- Description of the task
Pictures appear among the records below and must be omitted. Repeat exactly the lines from the line with "The computed change" to the line with "With R100K and", both included.

(Items from a data source)
────────────────────

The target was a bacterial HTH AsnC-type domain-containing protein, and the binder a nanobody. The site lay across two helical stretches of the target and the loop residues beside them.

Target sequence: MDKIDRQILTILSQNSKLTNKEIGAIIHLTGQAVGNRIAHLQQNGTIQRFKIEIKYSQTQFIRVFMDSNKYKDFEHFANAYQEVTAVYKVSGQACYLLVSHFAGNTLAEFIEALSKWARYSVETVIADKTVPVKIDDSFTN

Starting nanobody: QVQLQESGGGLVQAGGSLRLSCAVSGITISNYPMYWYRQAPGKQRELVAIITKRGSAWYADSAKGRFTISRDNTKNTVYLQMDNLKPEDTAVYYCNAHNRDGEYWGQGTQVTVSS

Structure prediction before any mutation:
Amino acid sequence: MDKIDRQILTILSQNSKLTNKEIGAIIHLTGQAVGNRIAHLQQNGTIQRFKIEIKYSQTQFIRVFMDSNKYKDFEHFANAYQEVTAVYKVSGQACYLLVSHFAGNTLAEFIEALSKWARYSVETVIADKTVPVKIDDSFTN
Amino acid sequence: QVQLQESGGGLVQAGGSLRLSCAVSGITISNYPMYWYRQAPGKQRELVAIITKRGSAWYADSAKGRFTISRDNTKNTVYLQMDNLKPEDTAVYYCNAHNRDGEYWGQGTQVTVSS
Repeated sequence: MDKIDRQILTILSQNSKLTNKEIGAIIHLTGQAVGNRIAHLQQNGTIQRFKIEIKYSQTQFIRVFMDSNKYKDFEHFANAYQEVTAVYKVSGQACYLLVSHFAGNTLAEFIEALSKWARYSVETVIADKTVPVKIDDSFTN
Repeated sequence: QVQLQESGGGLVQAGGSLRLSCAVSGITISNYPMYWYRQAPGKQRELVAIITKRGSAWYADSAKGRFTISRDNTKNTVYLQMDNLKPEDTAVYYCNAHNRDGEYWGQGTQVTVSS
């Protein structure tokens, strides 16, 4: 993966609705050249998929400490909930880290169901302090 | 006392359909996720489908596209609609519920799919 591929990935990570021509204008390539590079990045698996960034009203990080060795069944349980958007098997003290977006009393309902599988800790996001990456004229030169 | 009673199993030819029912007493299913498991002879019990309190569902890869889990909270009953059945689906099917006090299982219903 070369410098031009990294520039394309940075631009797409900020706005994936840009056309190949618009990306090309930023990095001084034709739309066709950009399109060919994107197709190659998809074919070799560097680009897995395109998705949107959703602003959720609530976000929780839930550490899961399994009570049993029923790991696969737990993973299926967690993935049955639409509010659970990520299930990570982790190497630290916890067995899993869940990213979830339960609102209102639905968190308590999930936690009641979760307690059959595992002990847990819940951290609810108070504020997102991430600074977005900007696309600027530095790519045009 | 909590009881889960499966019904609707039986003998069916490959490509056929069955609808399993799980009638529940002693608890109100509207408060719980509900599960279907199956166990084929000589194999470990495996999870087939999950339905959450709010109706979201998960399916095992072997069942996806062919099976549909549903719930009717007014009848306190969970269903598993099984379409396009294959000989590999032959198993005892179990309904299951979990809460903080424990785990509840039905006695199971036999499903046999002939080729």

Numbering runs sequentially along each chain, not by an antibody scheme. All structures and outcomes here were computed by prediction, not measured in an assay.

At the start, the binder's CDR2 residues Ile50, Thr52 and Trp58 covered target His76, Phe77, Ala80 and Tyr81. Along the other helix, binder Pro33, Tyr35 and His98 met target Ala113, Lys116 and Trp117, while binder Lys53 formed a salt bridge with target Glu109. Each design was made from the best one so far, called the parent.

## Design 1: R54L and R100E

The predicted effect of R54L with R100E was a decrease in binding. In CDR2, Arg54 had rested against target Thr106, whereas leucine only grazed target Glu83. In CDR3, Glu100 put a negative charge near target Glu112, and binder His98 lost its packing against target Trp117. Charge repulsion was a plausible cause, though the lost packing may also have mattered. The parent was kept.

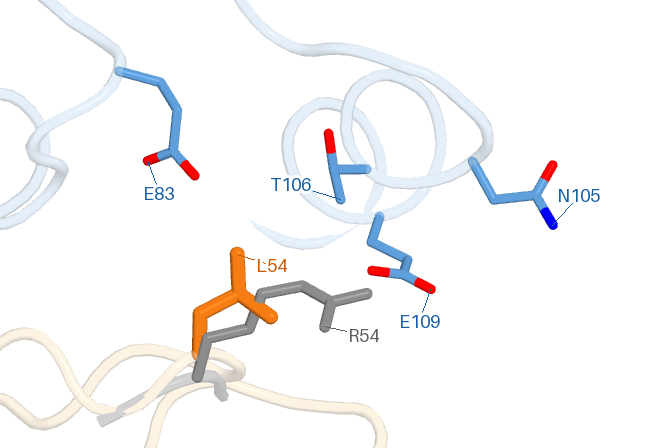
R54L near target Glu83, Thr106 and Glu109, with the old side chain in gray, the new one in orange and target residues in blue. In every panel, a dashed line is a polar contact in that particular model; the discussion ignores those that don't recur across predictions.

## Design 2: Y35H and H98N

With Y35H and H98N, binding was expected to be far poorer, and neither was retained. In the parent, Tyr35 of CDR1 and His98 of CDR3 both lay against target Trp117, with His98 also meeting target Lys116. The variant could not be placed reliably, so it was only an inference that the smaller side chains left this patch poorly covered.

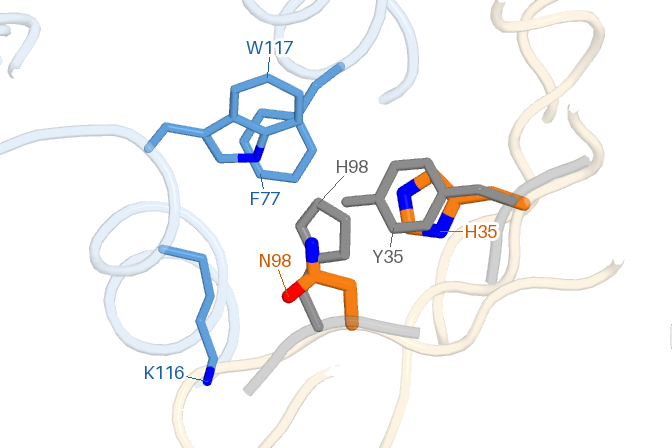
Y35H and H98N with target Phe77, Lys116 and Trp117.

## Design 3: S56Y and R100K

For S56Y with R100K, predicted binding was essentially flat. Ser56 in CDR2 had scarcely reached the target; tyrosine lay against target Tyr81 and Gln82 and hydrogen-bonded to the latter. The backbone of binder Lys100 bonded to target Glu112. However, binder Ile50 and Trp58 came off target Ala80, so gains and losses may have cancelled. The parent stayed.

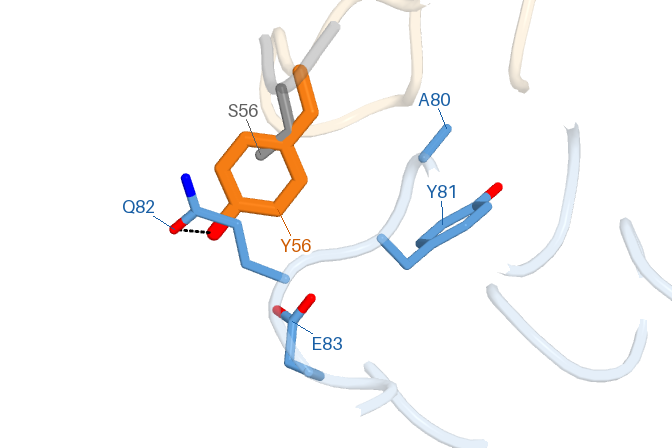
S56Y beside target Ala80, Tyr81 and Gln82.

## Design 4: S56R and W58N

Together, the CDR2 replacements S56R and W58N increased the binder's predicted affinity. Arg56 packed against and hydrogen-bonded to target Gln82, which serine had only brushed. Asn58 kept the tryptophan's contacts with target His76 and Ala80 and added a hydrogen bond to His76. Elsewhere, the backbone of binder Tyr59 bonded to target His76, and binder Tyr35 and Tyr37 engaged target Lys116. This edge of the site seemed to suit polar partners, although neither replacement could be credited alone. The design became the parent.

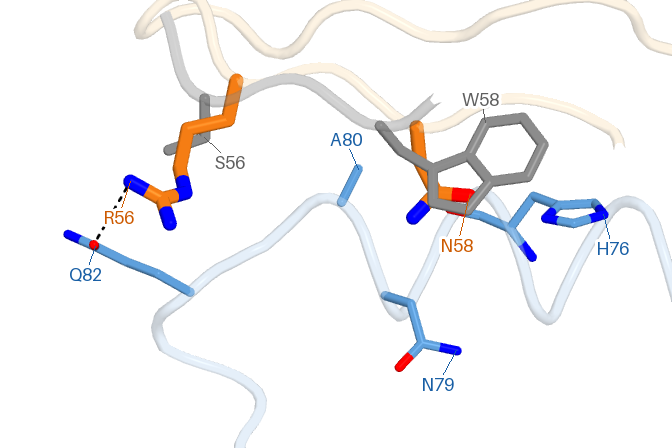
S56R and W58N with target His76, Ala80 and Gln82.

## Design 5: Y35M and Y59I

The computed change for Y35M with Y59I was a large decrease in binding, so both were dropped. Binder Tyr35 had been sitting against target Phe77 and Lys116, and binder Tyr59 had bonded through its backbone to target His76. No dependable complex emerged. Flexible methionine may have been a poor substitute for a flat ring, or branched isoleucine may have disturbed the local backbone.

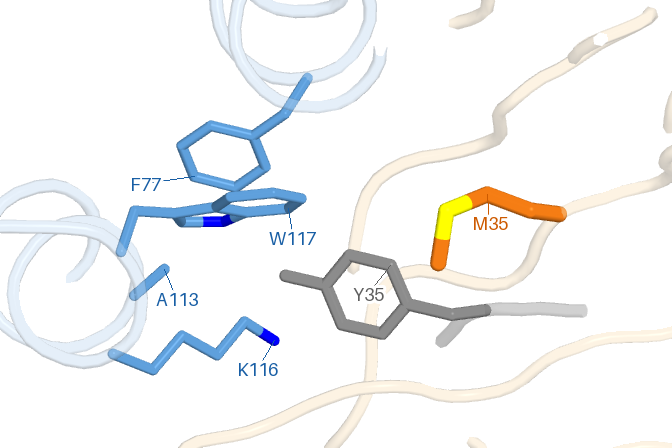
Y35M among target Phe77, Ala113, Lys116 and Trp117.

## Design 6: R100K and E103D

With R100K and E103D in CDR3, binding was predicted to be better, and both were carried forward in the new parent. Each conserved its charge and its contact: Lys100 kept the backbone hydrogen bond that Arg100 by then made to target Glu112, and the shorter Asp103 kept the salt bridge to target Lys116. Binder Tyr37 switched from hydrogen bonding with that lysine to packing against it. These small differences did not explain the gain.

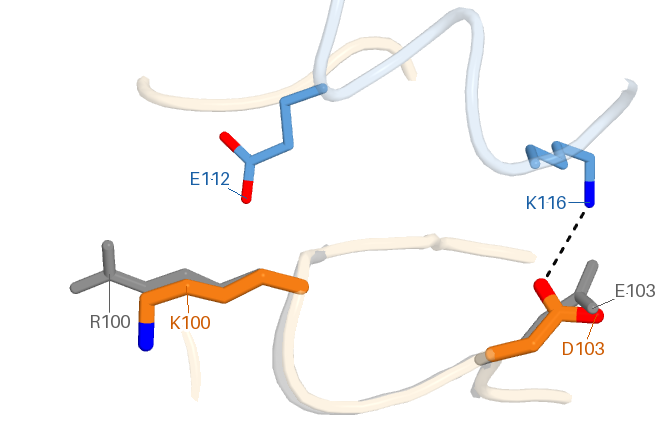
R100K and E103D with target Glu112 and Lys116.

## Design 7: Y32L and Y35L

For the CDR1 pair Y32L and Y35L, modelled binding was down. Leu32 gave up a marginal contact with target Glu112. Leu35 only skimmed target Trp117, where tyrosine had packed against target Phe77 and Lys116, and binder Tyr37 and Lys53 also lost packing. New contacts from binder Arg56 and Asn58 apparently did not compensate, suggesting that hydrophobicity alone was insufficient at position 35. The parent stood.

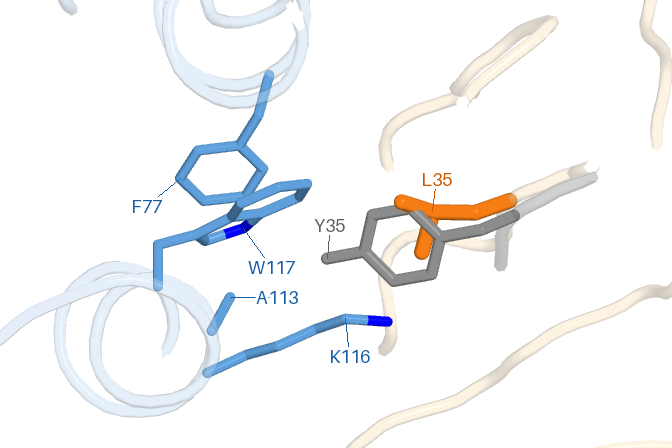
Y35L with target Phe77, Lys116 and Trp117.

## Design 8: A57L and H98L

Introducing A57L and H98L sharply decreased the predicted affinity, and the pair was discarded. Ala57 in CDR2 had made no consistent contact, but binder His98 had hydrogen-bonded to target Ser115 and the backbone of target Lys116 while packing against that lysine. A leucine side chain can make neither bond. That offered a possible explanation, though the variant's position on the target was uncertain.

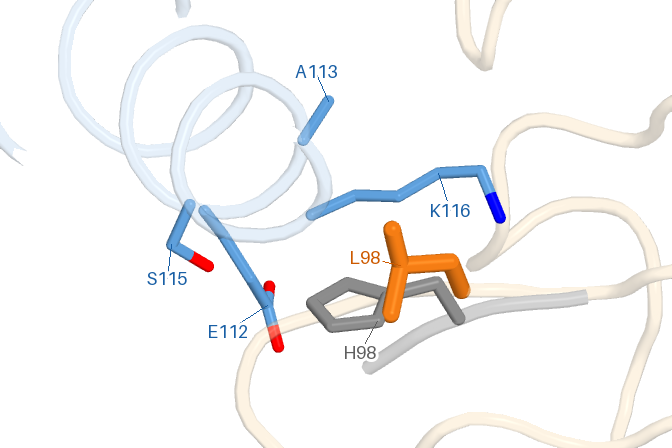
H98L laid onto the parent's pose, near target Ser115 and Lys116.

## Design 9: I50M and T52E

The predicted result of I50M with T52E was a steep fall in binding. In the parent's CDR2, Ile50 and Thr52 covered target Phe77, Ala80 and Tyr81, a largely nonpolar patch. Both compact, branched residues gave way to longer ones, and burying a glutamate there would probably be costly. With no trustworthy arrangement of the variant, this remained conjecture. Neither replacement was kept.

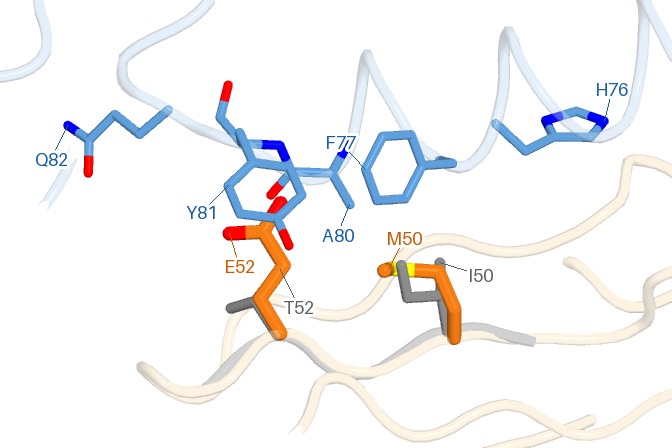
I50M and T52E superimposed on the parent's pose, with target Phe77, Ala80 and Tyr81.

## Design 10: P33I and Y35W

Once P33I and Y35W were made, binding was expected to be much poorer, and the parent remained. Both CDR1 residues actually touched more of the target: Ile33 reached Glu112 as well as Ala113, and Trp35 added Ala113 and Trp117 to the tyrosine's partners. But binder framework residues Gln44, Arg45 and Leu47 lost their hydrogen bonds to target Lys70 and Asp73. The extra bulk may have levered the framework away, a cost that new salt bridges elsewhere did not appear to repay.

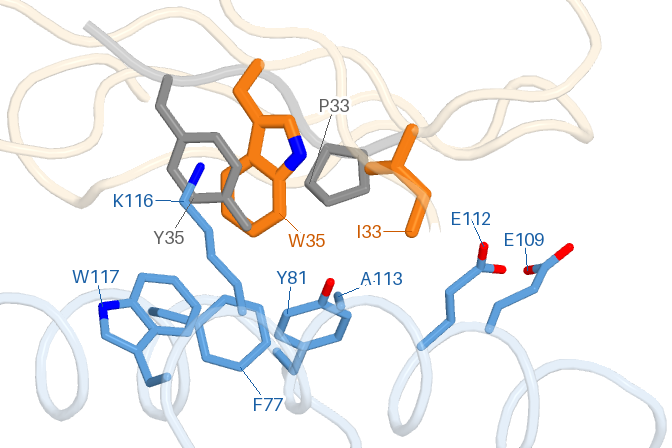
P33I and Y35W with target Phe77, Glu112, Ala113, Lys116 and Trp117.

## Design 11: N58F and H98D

────────────────────

- Solution to the exercise
The computed change for Y35M with Y59I was a large decrease in binding, so both were dropped. Binder Tyr35 had been sitting against target Phe77 and Lys116, and binder Tyr59 had bonded through its backbone to target His76. No dependable complex emerged. Flexible methionine may have been a poor substitute for a flat ring, or branched isoleucine may have disturbed the local backbone.

Y35M among target Phe77, Ala113, Lys116 and Trp117.

## Design 6: R100K and E103D

With R100K and E103D in CDR3, binding was predicted to be better, and both were carried forward in the new parent. Each conserved its charge and its contact: Lys100 kept the backbone hydrogen bond that Arg100 by then made to target Glu112, and the shorter Asp103 kept the salt bridge to target Lys116. Binder Tyr37 switched from hydrogen bonding with that lysine to packing against it. These small differences did not explain the gain.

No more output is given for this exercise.